I have been wearing a headscarf when I leave the privacy of my home for 25 years, since I was 17. That’s a long long time in human years.

I took my hijab off during a recent trip to Europe. I wanted to know what it would feel like. I wanted to know how people’s perceptions of me would change and how my perception of myself would change.

Woman in desert near Sharm el Sheik, Egypt. Image by Flickr user DavidDennisPhotos.com (CC BY-SA 2.0).

Woman in desert near Sharm el Sheik, Egypt. Image by Flickr user DavidDennisPhotos.com (CC BY-SA 2.0).

Nadia goes on to tell readers about why she made her decision and how it felt, describing in succinct prose the process that led her to it. She concludes:

I’m back home in Cairo, wearing my hijab. I don’t feel regret for having experimented. And I don’t currently feel like I want to permanently take off my hijab. There are a few reasons I feel that way. I don’t expect people’s reactions to me taking off the hijab in Egypt – people I know – to be positive or supportive or we-could-care-less. There would be lots of drama involved and I don’t know that I’m up for that. There’s also a part of me that still feels that the hijab might be obligatory. Maybe God really does want me to cover up from head to toe. I still need to figure that one out.

More recently, Fatma Emam also in Cairo, wrote about her recent to remove her hijab permanently. In discussing how she came to such a decision, Fatma explains:

I felt I was imprisoned in a narrow vision, which saw the world, power relations, modesty and women agency is a very parochial way, I felt that I need to read other visions, by that time I never thought my theoretical beliefs will lead to me to any personal decisions, it was for me a theoretical battle to prove that there are diversity in the Islamic paradigm .

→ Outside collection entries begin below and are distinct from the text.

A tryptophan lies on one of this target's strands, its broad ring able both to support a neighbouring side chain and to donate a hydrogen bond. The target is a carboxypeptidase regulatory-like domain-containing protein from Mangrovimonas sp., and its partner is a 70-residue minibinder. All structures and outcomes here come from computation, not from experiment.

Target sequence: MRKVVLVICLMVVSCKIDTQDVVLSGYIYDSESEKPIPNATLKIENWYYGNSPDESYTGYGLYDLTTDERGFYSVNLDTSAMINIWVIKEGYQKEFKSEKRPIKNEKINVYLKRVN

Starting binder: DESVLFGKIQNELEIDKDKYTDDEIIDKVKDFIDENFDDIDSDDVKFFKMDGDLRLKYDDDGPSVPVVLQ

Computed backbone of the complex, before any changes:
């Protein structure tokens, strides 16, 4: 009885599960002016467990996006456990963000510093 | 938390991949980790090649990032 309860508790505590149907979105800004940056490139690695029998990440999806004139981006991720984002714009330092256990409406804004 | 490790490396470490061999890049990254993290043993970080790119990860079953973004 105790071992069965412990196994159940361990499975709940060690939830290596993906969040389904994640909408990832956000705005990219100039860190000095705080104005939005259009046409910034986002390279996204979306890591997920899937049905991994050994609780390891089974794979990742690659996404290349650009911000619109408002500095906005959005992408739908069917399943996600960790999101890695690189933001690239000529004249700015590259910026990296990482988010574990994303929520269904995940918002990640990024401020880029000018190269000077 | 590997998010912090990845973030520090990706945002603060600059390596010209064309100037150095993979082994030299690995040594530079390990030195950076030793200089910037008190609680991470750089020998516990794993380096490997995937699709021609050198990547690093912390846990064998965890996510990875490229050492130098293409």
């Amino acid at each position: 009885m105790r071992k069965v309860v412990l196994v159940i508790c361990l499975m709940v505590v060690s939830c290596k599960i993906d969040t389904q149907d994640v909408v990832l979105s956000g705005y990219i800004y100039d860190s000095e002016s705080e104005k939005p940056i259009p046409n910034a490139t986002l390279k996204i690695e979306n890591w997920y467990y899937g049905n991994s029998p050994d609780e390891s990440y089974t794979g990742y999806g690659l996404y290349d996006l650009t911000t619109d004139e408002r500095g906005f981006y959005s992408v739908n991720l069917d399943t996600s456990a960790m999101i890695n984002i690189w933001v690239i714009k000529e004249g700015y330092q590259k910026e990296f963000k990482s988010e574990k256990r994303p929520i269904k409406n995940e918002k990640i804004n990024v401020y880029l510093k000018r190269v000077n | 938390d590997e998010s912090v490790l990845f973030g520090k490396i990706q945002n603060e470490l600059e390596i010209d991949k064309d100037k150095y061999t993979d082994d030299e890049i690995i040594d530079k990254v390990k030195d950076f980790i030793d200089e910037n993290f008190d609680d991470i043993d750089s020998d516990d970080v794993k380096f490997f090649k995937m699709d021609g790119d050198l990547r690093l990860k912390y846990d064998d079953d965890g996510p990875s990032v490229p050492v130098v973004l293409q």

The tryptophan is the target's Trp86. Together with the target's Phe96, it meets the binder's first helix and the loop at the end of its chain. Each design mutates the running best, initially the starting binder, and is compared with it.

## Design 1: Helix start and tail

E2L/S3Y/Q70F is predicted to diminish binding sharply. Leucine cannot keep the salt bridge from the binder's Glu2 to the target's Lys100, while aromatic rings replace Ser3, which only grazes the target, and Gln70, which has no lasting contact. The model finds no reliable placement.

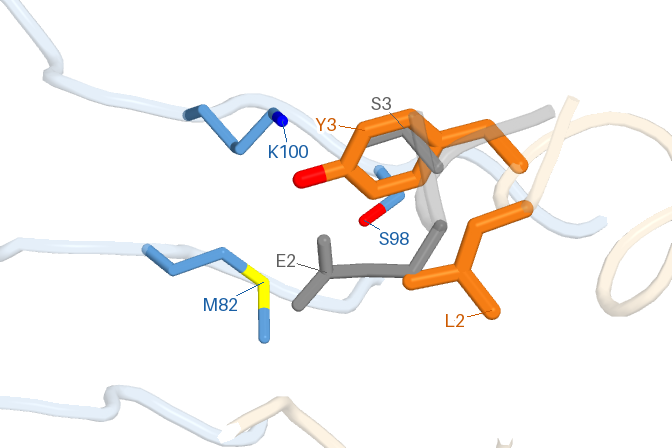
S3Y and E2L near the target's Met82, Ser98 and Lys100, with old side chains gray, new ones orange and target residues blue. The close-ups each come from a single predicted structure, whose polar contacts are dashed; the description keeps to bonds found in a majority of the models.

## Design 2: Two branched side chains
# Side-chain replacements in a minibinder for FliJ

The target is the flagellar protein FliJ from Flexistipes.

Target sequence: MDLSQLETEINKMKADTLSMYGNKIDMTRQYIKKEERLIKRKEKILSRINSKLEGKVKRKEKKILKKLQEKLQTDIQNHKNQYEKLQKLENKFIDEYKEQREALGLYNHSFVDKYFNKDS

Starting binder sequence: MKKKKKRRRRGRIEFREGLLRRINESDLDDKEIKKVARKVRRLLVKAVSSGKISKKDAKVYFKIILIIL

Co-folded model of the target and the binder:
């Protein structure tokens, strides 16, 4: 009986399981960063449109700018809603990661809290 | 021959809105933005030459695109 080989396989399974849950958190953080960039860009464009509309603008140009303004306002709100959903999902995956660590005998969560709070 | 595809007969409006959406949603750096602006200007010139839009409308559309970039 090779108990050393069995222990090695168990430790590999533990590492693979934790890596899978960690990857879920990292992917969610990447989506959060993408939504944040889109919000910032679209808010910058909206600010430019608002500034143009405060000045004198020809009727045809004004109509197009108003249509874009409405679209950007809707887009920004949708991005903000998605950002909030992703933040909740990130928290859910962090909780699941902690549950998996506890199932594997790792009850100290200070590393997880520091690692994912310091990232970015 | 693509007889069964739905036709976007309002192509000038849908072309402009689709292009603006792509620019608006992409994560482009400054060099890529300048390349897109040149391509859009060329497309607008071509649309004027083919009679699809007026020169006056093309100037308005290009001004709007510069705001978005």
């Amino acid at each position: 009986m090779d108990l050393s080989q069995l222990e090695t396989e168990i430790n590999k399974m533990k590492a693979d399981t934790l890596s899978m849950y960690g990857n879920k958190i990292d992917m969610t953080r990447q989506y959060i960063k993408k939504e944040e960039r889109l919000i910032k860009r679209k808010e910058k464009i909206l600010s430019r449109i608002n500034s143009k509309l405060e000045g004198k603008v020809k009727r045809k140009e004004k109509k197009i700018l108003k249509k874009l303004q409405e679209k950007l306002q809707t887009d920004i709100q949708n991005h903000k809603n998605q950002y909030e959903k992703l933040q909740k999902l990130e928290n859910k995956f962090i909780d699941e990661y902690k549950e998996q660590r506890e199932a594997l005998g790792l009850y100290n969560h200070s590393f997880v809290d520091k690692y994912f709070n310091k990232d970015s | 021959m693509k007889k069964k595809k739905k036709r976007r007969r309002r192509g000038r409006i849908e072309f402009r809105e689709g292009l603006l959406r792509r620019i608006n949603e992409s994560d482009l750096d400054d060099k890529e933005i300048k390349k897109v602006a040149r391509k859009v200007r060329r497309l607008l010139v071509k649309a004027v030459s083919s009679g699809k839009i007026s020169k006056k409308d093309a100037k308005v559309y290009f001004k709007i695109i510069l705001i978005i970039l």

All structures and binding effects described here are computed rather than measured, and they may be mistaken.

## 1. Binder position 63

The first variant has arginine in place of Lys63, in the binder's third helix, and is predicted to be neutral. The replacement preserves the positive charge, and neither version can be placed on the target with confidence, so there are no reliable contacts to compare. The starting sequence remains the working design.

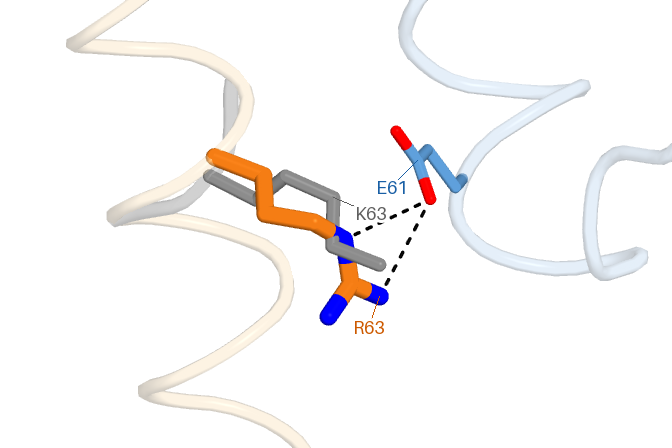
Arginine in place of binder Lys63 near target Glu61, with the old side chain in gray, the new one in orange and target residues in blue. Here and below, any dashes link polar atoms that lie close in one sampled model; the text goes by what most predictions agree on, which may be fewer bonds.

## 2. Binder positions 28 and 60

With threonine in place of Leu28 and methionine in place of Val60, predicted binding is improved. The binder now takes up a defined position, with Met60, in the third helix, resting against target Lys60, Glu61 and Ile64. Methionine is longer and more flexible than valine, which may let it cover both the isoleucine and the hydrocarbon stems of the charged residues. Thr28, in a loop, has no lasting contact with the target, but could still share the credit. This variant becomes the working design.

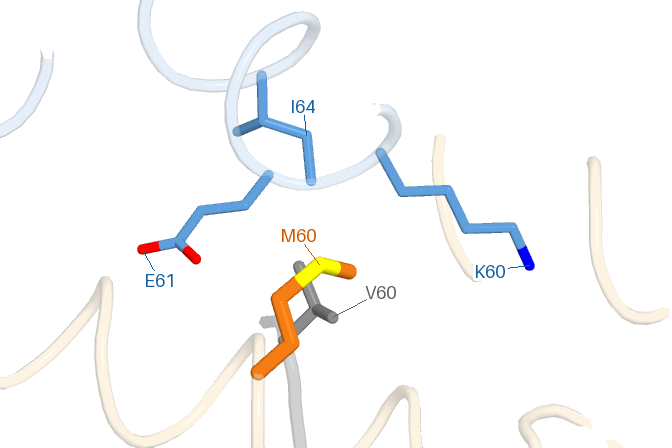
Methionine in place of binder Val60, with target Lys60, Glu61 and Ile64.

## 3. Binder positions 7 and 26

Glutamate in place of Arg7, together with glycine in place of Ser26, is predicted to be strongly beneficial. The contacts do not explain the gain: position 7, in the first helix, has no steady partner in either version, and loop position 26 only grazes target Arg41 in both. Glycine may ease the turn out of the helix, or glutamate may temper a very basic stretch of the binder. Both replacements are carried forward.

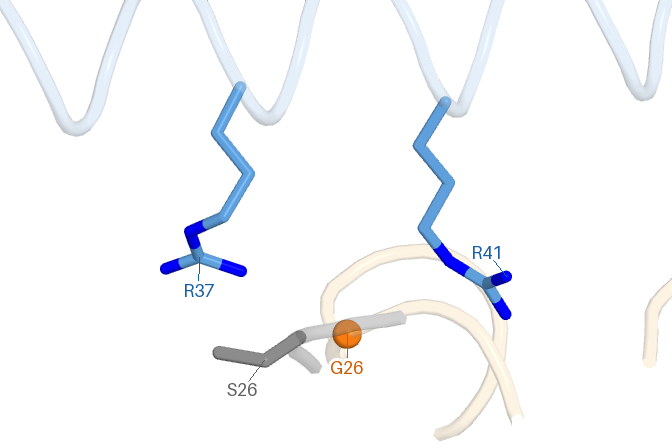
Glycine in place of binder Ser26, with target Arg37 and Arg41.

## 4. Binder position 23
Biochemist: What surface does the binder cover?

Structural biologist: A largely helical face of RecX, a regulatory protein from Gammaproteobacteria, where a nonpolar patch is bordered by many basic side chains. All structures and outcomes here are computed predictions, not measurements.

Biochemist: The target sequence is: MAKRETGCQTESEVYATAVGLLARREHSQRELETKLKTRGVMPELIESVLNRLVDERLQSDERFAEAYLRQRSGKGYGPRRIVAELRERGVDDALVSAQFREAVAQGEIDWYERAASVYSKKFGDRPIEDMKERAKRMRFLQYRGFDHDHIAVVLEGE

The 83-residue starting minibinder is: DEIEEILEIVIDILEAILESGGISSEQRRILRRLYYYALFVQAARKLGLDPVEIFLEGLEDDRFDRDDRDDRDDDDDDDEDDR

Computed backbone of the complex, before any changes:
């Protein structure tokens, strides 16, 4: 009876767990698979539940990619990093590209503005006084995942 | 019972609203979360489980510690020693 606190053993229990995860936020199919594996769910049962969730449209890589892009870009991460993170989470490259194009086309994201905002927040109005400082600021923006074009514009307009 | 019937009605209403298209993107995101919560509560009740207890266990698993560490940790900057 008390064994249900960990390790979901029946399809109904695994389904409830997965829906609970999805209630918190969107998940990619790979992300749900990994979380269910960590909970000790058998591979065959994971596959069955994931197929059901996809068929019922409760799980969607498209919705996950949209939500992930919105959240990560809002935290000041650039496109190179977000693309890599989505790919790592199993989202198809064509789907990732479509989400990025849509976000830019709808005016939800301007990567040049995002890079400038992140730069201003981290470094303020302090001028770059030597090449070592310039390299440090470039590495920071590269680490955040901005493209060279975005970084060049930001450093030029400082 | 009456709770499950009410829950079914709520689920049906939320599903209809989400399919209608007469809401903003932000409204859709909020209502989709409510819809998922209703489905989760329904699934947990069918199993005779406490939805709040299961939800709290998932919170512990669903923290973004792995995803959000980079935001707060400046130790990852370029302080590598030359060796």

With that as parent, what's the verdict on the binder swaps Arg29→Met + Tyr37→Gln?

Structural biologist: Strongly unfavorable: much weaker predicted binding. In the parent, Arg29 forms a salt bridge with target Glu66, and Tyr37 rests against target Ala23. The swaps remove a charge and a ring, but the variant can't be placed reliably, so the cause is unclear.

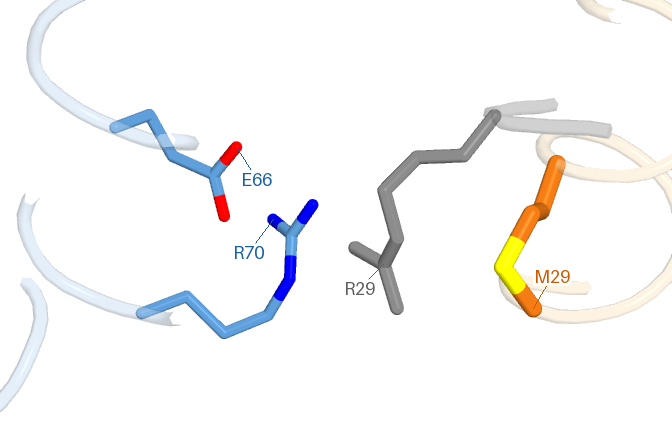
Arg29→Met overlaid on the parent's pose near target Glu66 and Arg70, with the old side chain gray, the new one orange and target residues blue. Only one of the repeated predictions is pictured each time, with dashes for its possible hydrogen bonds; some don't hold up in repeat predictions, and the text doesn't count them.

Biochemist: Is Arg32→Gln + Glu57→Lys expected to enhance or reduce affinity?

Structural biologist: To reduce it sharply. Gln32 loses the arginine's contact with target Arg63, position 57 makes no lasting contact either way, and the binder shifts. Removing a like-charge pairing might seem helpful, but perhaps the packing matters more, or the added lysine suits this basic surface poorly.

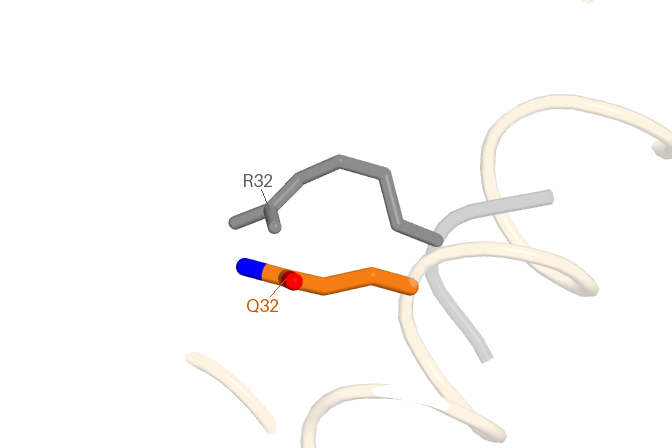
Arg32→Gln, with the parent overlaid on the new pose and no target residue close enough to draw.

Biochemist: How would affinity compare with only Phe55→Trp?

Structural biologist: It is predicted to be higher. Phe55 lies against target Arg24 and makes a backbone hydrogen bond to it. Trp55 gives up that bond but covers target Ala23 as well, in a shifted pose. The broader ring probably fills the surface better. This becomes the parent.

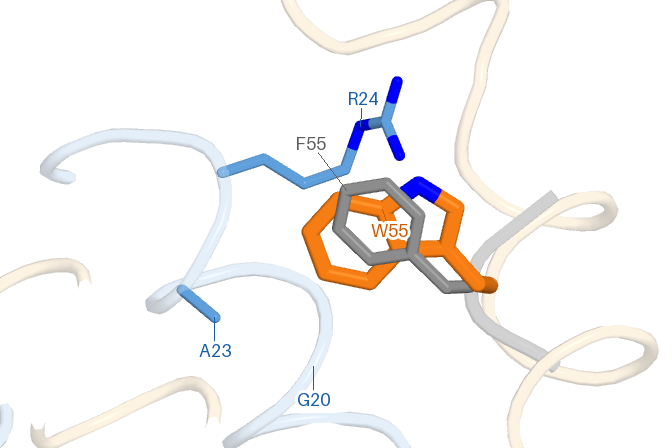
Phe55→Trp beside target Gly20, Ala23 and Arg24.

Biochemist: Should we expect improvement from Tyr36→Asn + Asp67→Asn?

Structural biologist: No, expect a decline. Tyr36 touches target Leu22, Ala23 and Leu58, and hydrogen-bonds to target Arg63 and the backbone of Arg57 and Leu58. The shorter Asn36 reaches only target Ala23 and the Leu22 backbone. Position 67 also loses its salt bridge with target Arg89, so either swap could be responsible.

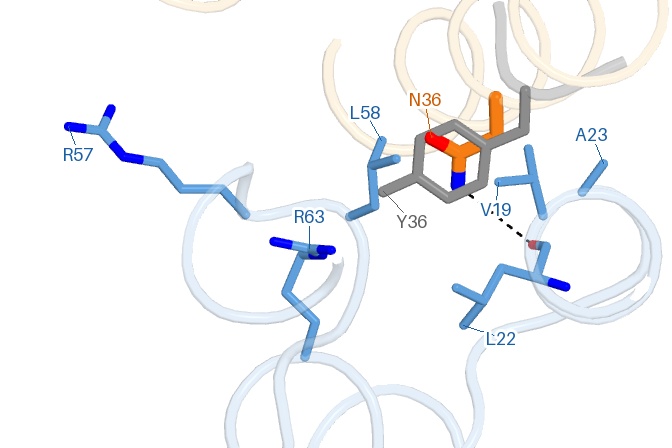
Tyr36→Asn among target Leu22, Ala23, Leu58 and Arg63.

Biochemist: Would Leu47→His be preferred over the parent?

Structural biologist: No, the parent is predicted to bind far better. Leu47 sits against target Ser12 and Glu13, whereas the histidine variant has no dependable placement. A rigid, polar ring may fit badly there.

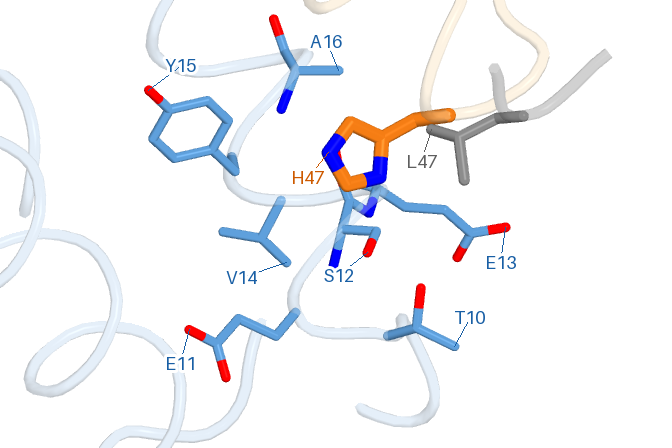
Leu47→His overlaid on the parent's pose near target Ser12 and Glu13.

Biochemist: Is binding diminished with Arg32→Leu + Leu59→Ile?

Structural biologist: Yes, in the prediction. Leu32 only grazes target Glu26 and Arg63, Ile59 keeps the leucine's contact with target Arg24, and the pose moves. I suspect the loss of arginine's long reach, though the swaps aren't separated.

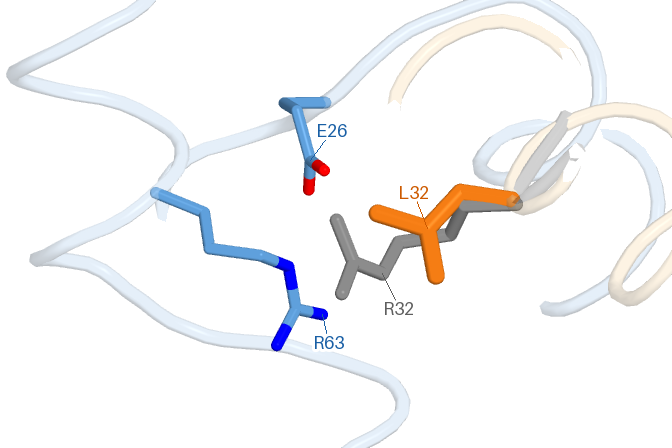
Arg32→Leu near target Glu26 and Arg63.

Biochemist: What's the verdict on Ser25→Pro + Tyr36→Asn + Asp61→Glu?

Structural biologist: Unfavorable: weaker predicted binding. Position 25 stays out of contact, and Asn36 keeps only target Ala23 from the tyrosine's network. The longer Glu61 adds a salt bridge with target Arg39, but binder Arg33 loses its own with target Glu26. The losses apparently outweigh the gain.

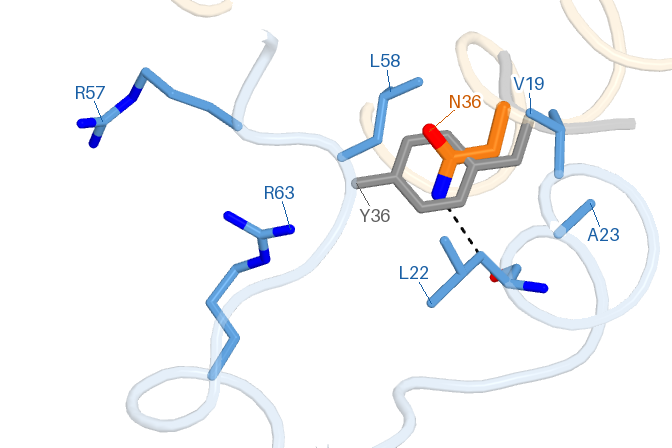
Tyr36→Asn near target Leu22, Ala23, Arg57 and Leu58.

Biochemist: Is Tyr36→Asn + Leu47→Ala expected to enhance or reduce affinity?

Shani Pathan understands their feelings better than most. In a post entitled “Hijab Undecided: Keep it On… Take it Off… Keep it On…” she explains how she put on then removed hijab after just a month. Shani then discusses what she sees as disconnect between the act of wearing hijab and the broader concept of modesty:

Before even considering wearing a Hijab think twice about it, although it’s obligatory to dress modestly and also a sunnah of the Prophet SAW. Can you really represent the Hijab correctly? Will you be able to change your ways and wear it for the right reasons.

There’s no point in wearing the Hijab just to cover your head if you can’t behave like a modest woman. I may not represent the whole religious side of things correctly but what I do know is I can walk proudly on the road being modest as well as not tarnishing the value of the Hijab.